A work force that is happy, purposeful and creative? Or less presenteeism and absenteeism, and more productivity? Whatever employee well-being means to you, arguably there is no time like the present to push it to the top of the corporate agenda. Challenges and change abound in this time of physical distancing, remote working and uncertainty about the future. But it also gives businesses the opportunity – and a tangible reason – to take a fresh look at what they can do to help employees look after their physical and mental well-being.
Before COVID-19 was part of our vernacular, Aetna carried out a global survey that revealed 70% of employers believed that they provided good access to programmes that support health and well-being, but only 23% of employees thought the same. In addition, more than four out of five workers across the globe were cognisant of the fact that mental health issues could one day impact their ability to work, but only one in four believed that their company provided good support for potential conditions. That’s a pretty big gap, and one that takes on more resonance given the stress and anxiety many are experiencing with the coronavirus situation.
It goes to show that, even at the best of times, businesses really need to listen to their employees about what it is they would find useful, as well as ensure education, awareness and accessibility is provided in abundance. However, while there might still be some distance to travel, encouragingly a vital shift is definitely being reflected in the types of conversations we are now having with clients around their health insurance expenditure. It used to be just that – an outlay, a cost, even a tick-box exercise. But increasingly, mindsets are changing and utilisation is becoming the focal point. Businesses are asking, are resources actually meeting need and are staff making the most of the investment?
Consequently, I think there’ll be a lot more emphasis in terms of measurement going forward as companies scrutinise what they are doing well and what just isn’t working. Knowing what ‘good’ adoption and engagement levels look like will also be key – a take up of between 10% & 25% could be an excellent outcome. Let’s not forget that people are individuals and one solution may not suit all.
It’s also interesting how corporate wellness programmes are recognising more and more that hard metrics around things like talent attraction, staff retention and absenteeism are only part of the equation. If you want a workforce that is energetic, engaged and innovative, then it’s imperative to look at softer measures such as job satisfaction, purpose and a sense of belonging too.
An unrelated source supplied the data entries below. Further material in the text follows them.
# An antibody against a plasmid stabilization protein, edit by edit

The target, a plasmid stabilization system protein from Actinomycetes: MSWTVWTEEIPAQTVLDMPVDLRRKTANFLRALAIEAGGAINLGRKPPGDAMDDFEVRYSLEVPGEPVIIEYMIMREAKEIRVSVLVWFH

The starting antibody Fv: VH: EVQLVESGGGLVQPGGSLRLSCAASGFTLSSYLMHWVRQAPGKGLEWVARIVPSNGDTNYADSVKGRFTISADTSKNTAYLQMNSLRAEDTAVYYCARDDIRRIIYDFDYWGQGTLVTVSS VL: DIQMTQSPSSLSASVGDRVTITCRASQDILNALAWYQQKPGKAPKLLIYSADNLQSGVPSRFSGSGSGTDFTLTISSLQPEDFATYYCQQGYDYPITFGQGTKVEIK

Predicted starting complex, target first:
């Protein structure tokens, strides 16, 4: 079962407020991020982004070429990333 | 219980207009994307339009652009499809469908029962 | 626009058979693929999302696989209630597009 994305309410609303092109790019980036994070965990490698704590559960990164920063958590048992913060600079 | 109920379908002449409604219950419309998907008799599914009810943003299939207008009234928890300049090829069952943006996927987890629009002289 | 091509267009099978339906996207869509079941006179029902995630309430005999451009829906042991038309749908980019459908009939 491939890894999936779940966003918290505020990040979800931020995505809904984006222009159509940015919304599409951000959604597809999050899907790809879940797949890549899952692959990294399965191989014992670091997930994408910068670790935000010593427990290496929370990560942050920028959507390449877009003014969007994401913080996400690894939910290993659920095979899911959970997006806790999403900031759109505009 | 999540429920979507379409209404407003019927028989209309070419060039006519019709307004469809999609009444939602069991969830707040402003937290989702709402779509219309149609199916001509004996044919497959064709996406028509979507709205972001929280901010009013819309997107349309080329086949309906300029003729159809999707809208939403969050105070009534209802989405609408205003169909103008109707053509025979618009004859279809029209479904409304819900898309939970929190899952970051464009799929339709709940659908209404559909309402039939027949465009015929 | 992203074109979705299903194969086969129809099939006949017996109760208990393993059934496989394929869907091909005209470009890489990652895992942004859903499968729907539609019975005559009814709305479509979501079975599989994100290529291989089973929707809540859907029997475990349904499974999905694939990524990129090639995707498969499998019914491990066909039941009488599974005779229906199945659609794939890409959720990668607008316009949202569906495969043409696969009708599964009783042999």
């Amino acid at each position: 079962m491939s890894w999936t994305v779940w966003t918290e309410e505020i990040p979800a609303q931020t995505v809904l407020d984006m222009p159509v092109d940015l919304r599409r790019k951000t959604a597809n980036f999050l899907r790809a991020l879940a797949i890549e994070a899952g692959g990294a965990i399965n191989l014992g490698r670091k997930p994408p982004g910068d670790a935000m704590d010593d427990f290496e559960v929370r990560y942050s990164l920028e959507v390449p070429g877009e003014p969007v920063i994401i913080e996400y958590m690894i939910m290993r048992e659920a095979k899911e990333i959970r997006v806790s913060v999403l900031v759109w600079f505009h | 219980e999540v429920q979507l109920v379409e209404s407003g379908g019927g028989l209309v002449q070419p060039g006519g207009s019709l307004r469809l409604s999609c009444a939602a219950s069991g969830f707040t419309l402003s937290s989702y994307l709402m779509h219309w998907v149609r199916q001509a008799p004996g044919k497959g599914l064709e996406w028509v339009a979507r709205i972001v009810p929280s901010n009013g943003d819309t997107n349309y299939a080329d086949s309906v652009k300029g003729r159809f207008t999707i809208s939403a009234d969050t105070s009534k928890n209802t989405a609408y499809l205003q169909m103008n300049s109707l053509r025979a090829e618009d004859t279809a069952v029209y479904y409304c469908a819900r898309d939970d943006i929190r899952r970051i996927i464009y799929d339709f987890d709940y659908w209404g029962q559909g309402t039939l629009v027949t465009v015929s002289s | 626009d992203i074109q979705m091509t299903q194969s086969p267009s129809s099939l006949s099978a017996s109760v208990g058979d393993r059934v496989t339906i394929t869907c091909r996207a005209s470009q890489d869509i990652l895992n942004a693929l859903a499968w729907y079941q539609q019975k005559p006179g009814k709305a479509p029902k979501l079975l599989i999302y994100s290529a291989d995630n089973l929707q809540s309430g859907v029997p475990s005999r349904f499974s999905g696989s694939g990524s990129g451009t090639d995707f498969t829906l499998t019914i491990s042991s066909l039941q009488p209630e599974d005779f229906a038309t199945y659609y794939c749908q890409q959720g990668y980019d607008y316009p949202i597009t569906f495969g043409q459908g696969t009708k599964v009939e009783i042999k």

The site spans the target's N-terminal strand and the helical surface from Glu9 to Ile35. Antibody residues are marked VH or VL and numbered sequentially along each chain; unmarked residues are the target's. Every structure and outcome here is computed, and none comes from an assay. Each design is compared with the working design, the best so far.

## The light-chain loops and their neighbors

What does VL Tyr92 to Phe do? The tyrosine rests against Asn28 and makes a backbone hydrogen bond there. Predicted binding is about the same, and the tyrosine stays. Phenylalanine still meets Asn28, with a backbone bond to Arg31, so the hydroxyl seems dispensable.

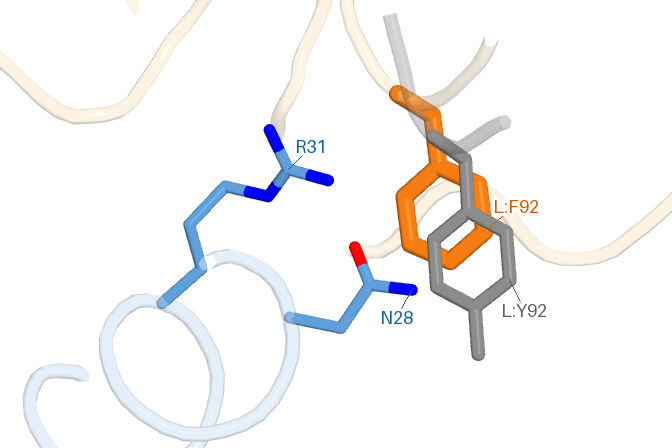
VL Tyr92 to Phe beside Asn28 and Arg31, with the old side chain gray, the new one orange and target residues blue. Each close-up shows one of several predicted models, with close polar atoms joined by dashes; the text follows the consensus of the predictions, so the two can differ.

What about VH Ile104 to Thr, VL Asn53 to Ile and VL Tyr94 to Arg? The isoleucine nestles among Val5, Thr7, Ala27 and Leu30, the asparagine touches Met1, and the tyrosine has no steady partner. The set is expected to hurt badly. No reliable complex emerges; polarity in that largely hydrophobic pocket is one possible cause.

This was something I was reminded of at the start of lockdown when I spoke to my team about our mass migration to working from home. Although smoothly running the practical side of this move had been a huge focal point from a business continuity perspective, it was an almost off-hand comment I made about not worrying if children or dogs could be seen or heard in the background of calls that seemed to reassure people the most. It served as a sharp reminder about how important it is to think about employee well-being in an empathetic, understanding and basically human way if we want to build a resilient workforce.
Similarly, at a time when we need to physically distance and stay isolated from others, social connectedness has to be a priority for companies wanting to ensure robust mental health for employees. For example, at Aetna, we’ve implemented a number of different strategies, from virtual get-togethers, to fun events, quizzes, games and online exercise classes. But most importantly, putting a spotlight on positive mental health must come from the top. The 24/7 ‘permanently on’ work culture is a blessing and a curse of technology, and working from home means it can be harder than ever to switch off. So, it falls to leaders to place emphasis on flexibility, and the rest and recovery phases that are so crucial to preventing employee overwhelm and burnout.
As a health insurer with an ethos of moving from ‘sick care’ to ‘well care’, this is all part of walking the walk for us. We want customers and employees to be empowered to take preventative, personal action to reduce the well-being impact of difficult circumstances, and remain in optimum physical and mental health come what may. After all, we’re not going to move to a world ‘after COVID-19’, we’re going to be living in a world that has COVID-19 in it. With so much uncertainty about what this means, the most successful corporate wellness programmes will be designed with straightforward objectives – to meet people wherever they are on their health journey, navigate them to the right support and ultimately help move them to wherever they want to be.